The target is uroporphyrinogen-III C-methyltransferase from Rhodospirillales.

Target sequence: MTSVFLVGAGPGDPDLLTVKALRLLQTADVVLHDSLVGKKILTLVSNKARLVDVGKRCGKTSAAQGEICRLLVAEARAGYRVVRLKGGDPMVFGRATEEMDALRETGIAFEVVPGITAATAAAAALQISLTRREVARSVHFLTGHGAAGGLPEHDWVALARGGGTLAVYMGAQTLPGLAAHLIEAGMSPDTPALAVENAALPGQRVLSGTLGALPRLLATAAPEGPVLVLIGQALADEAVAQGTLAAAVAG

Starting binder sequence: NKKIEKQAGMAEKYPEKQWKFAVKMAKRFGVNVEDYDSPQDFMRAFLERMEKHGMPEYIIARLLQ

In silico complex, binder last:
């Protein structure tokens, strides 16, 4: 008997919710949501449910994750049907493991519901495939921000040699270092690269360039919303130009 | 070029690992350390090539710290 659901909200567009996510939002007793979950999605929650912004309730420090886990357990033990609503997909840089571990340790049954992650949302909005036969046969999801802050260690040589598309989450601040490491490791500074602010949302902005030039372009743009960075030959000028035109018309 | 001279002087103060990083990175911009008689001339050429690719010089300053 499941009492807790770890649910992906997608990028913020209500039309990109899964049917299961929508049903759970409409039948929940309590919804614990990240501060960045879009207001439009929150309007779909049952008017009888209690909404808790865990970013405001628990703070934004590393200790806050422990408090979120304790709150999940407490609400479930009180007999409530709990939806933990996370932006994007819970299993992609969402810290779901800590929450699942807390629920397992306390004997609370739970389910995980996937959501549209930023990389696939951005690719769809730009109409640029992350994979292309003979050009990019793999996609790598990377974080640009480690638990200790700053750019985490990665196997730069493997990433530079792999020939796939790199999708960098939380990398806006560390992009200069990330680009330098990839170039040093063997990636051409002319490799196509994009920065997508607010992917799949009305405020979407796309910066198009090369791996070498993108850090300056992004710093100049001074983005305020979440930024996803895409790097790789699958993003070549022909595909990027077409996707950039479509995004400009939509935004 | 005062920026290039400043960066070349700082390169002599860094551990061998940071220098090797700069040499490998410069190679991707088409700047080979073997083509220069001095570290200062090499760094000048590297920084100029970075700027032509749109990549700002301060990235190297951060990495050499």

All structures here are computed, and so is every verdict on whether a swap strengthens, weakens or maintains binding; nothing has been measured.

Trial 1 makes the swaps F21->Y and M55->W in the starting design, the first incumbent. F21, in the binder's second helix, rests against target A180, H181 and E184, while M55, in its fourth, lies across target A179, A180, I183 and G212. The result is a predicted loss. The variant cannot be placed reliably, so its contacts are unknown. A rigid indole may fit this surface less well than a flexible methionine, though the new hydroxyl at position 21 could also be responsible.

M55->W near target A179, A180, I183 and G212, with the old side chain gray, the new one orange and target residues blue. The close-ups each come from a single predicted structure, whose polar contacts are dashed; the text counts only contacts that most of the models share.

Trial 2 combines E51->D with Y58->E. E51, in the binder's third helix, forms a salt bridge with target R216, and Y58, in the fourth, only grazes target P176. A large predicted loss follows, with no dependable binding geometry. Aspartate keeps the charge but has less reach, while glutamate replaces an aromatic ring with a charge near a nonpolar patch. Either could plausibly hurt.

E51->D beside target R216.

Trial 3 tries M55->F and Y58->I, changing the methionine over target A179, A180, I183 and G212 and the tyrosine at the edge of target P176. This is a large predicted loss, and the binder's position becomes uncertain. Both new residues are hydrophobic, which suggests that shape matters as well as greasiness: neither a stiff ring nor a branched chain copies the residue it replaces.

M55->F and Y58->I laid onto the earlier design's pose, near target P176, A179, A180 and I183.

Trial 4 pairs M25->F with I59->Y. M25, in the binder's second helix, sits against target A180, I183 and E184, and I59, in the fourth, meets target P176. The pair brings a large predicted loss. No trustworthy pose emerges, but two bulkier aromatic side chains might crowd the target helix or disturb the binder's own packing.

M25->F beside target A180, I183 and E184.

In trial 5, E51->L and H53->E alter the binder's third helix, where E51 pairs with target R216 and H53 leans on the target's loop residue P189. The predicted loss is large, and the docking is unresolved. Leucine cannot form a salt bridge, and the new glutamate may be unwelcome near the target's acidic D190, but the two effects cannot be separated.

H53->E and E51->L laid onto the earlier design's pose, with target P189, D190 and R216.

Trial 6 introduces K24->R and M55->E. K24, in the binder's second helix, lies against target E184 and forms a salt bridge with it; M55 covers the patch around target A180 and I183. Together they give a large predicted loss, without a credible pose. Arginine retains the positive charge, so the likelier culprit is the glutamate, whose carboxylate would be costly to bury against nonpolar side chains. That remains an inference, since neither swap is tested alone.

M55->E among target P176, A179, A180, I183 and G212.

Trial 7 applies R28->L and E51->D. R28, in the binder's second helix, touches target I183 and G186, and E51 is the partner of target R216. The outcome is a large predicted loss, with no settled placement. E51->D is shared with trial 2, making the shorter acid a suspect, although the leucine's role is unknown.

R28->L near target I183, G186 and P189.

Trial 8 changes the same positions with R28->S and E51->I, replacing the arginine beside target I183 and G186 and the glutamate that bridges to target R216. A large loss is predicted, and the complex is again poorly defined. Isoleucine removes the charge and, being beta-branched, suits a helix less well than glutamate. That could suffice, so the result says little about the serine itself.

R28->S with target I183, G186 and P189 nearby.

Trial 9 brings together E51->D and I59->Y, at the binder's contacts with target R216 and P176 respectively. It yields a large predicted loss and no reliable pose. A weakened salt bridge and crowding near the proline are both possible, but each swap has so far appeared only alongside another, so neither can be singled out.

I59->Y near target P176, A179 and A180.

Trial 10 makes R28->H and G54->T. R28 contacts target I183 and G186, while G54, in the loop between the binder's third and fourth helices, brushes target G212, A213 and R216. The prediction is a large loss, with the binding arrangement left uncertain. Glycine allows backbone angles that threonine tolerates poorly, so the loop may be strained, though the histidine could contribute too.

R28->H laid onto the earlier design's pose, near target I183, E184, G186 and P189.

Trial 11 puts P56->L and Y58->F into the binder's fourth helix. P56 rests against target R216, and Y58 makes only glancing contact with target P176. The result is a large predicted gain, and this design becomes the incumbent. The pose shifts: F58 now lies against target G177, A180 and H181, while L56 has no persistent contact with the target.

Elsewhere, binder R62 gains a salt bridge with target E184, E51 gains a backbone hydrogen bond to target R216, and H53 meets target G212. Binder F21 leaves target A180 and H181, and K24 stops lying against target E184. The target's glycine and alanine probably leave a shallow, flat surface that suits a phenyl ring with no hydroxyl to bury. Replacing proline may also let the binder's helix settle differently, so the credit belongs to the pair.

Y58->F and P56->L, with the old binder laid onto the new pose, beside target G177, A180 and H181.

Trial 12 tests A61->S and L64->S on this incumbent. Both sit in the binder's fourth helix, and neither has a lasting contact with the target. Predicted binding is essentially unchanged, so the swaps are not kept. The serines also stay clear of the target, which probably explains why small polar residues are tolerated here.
***
*INSTRUCTIONS TO FOLLOW*: Once you have read the entries, write them all out again exactly.

*EXERCISE OUTPUT*:
The target is uroporphyrinogen-III C-methyltransferase from Rhodospirillales.

Target sequence: MTSVFLVGAGPGDPDLLTVKALRLLQTADVVLHDSLVGKKILTLVSNKARLVDVGKRCGKTSAAQGEICRLLVAEARAGYRVVRLKGGDPMVFGRATEEMDALRETGIAFEVVPGITAATAAAAALQISLTRREVARSVHFLTGHGAAGGLPEHDWVALARGGGTLAVYMGAQTLPGLAAHLIEAGMSPDTPALAVENAALPGQRVLSGTLGALPRLLATAAPEGPVLVLIGQALADEAVAQGTLAAAVAG

Starting binder sequence: NKKIEKQAGMAEKYPEKQWKFAVKMAKRFGVNVEDYDSPQDFMRAFLERMEKHGMPEYIIARLLQ

In silico complex, binder last:
């Protein structure tokens, strides 16, 4: 008997919710949501449910994750049907493991519901495939921000040699270092690269360039919303130009 | 070029690992350390090539710290 659901909200567009996510939002007793979950999605929650912004309730420090886990357990033990609503997909840089571990340790049954992650949302909005036969046969999801802050260690040589598309989450601040490491490791500074602010949302902005030039372009743009960075030959000028035109018309 | 001279002087103060990083990175911009008689001339050429690719010089300053 499941009492807790770890649910992906997608990028913020209500039309990109899964049917299961929508049903759970409409039948929940309590919804614990990240501060960045879009207001439009929150309007779909049952008017009888209690909404808790865990970013405001628990703070934004590393200790806050422990408090979120304790709150999940407490609400479930009180007999409530709990939806933990996370932006994007819970299993992609969402810290779901800590929450699942807390629920397992306390004997609370739970389910995980996937959501549209930023990389696939951005690719769809730009109409640029992350994979292309003979050009990019793999996609790598990377974080640009480690638990200790700053750019985490990665196997730069493997990433530079792999020939796939790199999708960098939380990398806006560390992009200069990330680009330098990839170039040093063997990636051409002319490799196509994009920065997508607010992917799949009305405020979407796309910066198009090369791996070498993108850090300056992004710093100049001074983005305020979440930024996803895409790097790789699958993003070549022909595909990027077409996707950039479509995004400009939509935004 | 005062920026290039400043960066070349700082390169002599860094551990061998940071220098090797700069040499490998410069190679991707088409700047080979073997083509220069001095570290200062090499760094000048590297920084100029970075700027032509749109990549700002301060990235190297951060990495050499």

All structures here are computed, and so is every verdict on whether a swap strengthens, weakens or maintains binding; nothing has been measured.

Trial 1 makes the swaps F21->Y and M55->W in the starting design, the first incumbent. F21, in the binder's second helix, rests against target A180, H181 and E184, while M55, in its fourth, lies across target A179, A180, I183 and G212. The result is a predicted loss. The variant cannot be placed reliably, so its contacts are unknown. A rigid indole may fit this surface less well than a flexible methionine, though the new hydroxyl at position 21 could also be responsible.

M55->W near target A179, A180, I183 and G212, with the old side chain gray, the new one orange and target residues blue. The close-ups each come from a single predicted structure, whose polar contacts are dashed; the text counts only contacts that most of the models share.

Trial 2 combines E51->D with Y58->E. E51, in the binder's third helix, forms a salt bridge with target R216, and Y58, in the fourth, only grazes target P176. A large predicted loss follows, with no dependable binding geometry. Aspartate keeps the charge but has less reach, while glutamate replaces an aromatic ring with a charge near a nonpolar patch. Either could plausibly hurt.

E51->D beside target R216.

Trial 3 tries M55->F and Y58->I, changing the methionine over target A179, A180, I183 and G212 and the tyrosine at the edge of target P176. This is a large predicted loss, and the binder's position becomes uncertain. Both new residues are hydrophobic, which suggests that shape matters as well as greasiness: neither a stiff ring nor a branched chain copies the residue it replaces.

M55->F and Y58->I laid onto the earlier design's pose, near target P176, A179, A180 and I183.

Trial 4 pairs M25->F with I59->Y. M25, in the binder's second helix, sits against target A180, I183 and E184, and I59, in the fourth, meets target P176. The pair brings a large predicted loss. No trustworthy pose emerges, but two bulkier aromatic side chains might crowd the target helix or disturb the binder's own packing.

M25->F beside target A180, I183 and E184.

In trial 5, E51->L and H53->E alter the binder's third helix, where E51 pairs with target R216 and H53 leans on the target's loop residue P189. The predicted loss is large, and the docking is unresolved. Leucine cannot form a salt bridge, and the new glutamate may be unwelcome near the target's acidic D190, but the two effects cannot be separated.

H53->E and E51->L laid onto the earlier design's pose, with target P189, D190 and R216.

Trial 6 introduces K24->R and M55->E. K24, in the binder's second helix, lies against target E184 and forms a salt bridge with it; M55 covers the patch around target A180 and I183. Together they give a large predicted loss, without a credible pose. Arginine retains the positive charge, so the likelier culprit is the glutamate, whose carboxylate would be costly to bury against nonpolar side chains. That remains an inference, since neither swap is tested alone.

M55->E among target P176, A179, A180, I183 and G212.

Trial 7 applies R28->L and E51->D. R28, in the binder's second helix, touches target I183 and G186, and E51 is the partner of target R216. The outcome is a large predicted loss, with no settled placement. E51->D is shared with trial 2, making the shorter acid a suspect, although the leucine's role is unknown.

R28->L near target I183, G186 and P189.

Trial 8 changes the same positions with R28->S and E51->I, replacing the arginine beside target I183 and G186 and the glutamate that bridges to target R216. A large loss is predicted, and the complex is again poorly defined. Isoleucine removes the charge and, being beta-branched, suits a helix less well than glutamate. That could suffice, so the result says little about the serine itself.

R28->S with target I183, G186 and P189 nearby.

Trial 9 brings together E51->D and I59->Y, at the binder's contacts with target R216 and P176 respectively. It yields a large predicted loss and no reliable pose. A weakened salt bridge and crowding near the proline are both possible, but each swap has so far appeared only alongside another, so neither can be singled out.

I59->Y near target P176, A179 and A180.

Trial 10 makes R28->H and G54->T. R28 contacts target I183 and G186, while G54, in the loop between the binder's third and fourth helices, brushes target G212, A213 and R216. The prediction is a large loss, with the binding arrangement left uncertain. Glycine allows backbone angles that threonine tolerates poorly, so the loop may be strained, though the histidine could contribute too.

R28->H laid onto the earlier design's pose, near target I183, E184, G186 and P189.

Trial 11 puts P56->L and Y58->F into the binder's fourth helix. P56 rests against target R216, and Y58 makes only glancing contact with target P176. The result is a large predicted gain, and this design becomes the incumbent. The pose shifts: F58 now lies against target G177, A180 and H181, while L56 has no persistent contact with the target.

Elsewhere, binder R62 gains a salt bridge with target E184, E51 gains a backbone hydrogen bond to target R216, and H53 meets target G212. Binder F21 leaves target A180 and H181, and K24 stops lying against target E184. The target's glycine and alanine probably leave a shallow, flat surface that suits a phenyl ring with no hydroxyl to bury. Replacing proline may also let the binder's helix settle differently, so the credit belongs to the pair.

Y58->F and P56->L, with the old binder laid onto the new pose, beside target G177, A180 and H181.

Trial 12 tests A61->S and L64->S on this incumbent. Both sit in the binder's fourth helix, and neither has a lasting contact with the target. Predicted binding is essentially unchanged, so the swaps are not kept. The serines also stay clear of the target, which probably explains why small polar residues are tolerated here.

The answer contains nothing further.